Dataset records:
BEGIN

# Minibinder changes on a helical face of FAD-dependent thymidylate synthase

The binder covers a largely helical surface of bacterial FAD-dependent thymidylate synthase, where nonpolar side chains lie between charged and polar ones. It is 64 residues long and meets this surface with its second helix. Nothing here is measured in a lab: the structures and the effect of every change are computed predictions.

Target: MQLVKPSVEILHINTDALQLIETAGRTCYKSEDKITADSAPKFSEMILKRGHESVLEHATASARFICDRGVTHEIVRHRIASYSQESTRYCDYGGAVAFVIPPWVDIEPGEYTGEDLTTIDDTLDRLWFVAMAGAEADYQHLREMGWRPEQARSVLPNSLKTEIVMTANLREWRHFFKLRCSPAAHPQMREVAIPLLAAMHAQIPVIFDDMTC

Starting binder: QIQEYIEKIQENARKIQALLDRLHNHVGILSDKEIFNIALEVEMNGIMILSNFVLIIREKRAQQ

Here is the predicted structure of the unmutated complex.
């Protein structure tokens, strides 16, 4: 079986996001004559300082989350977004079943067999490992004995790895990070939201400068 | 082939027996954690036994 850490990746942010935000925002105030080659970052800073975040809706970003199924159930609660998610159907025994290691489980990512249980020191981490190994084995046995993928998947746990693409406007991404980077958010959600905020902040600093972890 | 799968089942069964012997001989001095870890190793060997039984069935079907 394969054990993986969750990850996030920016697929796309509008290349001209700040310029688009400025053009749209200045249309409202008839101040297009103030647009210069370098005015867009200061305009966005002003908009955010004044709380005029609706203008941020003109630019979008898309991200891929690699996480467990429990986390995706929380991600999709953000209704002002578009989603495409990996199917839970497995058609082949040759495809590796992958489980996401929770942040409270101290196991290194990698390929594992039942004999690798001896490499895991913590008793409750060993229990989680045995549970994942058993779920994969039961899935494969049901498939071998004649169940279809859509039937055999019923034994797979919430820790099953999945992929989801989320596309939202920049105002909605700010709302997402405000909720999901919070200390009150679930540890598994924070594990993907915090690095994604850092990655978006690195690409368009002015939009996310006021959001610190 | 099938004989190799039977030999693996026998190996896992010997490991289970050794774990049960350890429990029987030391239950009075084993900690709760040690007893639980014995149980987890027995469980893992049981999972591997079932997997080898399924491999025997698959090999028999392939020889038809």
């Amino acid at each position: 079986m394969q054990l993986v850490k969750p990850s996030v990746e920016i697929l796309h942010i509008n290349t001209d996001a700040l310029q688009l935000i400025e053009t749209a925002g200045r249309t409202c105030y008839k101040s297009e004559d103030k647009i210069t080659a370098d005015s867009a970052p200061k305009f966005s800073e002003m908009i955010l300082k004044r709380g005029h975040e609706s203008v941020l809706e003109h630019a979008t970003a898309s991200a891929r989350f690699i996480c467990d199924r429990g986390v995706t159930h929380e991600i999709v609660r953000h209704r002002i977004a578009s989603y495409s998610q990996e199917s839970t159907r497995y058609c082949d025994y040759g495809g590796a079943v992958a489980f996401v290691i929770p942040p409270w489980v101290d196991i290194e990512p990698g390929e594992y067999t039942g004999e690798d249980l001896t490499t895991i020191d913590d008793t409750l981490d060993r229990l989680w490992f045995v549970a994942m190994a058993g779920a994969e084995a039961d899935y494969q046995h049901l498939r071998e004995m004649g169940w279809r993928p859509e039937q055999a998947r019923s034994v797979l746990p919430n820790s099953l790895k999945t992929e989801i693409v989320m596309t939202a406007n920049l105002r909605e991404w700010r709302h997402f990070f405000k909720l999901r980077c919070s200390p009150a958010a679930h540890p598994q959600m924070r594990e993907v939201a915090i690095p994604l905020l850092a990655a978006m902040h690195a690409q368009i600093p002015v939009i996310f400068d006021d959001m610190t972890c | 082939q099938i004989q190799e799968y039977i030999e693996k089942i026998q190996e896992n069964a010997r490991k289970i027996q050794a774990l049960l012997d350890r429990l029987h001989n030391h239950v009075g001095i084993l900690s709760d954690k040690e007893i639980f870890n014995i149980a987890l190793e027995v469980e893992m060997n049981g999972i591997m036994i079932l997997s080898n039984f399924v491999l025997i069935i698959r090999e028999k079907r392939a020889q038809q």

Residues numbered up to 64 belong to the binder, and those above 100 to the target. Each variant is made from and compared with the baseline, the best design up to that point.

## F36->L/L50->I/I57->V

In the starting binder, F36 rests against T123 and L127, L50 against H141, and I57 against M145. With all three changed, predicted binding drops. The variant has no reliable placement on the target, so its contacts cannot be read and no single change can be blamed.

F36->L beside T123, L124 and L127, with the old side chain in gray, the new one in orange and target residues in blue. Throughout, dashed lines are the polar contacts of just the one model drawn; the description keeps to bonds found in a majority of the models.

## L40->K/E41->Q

END
BEGIN

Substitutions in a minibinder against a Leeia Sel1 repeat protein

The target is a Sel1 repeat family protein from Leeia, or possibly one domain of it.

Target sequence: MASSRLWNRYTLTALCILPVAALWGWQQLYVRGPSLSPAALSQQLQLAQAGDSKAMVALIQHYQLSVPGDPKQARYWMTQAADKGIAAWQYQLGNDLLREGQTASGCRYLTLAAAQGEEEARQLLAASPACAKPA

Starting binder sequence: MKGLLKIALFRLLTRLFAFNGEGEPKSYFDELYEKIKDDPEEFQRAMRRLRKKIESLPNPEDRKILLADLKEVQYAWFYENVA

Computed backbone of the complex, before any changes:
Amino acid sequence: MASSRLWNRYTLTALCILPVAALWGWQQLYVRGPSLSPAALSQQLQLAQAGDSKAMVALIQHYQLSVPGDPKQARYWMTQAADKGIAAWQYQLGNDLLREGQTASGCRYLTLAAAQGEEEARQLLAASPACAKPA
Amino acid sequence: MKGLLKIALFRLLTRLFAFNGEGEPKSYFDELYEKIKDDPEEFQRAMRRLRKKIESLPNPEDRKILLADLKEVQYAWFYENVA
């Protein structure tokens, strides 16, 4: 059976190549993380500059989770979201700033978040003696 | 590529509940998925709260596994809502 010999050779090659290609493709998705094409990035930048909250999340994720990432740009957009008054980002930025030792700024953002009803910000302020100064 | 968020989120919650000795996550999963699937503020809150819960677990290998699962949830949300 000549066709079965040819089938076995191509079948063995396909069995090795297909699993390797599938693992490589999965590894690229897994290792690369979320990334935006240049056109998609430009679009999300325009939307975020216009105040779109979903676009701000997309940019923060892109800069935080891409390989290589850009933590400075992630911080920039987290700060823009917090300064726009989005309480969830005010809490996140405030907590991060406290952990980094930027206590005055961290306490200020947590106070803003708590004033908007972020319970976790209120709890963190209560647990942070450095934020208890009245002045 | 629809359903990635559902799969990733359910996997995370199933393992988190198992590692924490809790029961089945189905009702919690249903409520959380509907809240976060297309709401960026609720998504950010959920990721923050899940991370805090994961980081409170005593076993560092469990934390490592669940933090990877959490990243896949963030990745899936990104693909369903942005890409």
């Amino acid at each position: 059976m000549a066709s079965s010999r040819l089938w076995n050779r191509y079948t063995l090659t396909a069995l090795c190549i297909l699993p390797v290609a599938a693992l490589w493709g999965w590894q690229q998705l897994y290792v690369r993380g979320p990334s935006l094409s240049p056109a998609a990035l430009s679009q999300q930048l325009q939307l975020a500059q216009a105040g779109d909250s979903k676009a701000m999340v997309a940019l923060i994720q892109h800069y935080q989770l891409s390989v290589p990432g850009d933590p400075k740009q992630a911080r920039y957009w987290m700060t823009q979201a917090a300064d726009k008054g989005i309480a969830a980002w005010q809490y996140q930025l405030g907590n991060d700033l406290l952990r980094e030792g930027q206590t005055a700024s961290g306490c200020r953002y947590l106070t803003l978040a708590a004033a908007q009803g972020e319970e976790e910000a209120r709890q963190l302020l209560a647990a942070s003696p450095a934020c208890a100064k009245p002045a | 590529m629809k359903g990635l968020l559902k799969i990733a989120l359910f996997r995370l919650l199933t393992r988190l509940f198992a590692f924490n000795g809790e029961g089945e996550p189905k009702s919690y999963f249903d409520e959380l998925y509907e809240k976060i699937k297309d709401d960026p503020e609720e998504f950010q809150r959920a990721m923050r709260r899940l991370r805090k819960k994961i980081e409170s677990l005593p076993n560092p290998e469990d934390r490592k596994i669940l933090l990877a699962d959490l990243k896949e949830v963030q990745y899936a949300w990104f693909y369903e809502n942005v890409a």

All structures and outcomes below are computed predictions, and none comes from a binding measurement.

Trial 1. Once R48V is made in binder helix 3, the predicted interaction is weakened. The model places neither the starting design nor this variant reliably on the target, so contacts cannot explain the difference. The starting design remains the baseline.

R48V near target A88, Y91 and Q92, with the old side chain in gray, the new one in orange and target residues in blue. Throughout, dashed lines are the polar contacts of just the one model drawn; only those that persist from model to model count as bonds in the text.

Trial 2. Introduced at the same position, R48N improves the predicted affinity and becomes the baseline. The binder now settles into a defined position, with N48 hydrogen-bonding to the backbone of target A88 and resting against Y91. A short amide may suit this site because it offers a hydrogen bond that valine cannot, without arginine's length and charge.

END

Give back, word for word, only the lines above from the line holding "# Minibinder changes" to the line holding "Here is the", both included.

# Minibinder changes on a helical face of FAD-dependent thymidylate synthase

The binder covers a largely helical surface of bacterial FAD-dependent thymidylate synthase, where nonpolar side chains lie between charged and polar ones. It is 64 residues long and meets this surface with its second helix. Nothing here is measured in a lab: the structures and the effect of every change are computed predictions.

Target: MQLVKPSVEILHINTDALQLIETAGRTCYKSEDKITADSAPKFSEMILKRGHESVLEHATASARFICDRGVTHEIVRHRIASYSQESTRYCDYGGAVAFVIPPWVDIEPGEYTGEDLTTIDDTLDRLWFVAMAGAEADYQHLREMGWRPEQARSVLPNSLKTEIVMTANLREWRHFFKLRCSPAAHPQMREVAIPLLAAMHAQIPVIFDDMTC

Starting binder: QIQEYIEKIQENARKIQALLDRLHNHVGILSDKEIFNIALEVEMNGIMILSNFVLIIREKRAQQ

Here is the predicted structure of the unmutated complex.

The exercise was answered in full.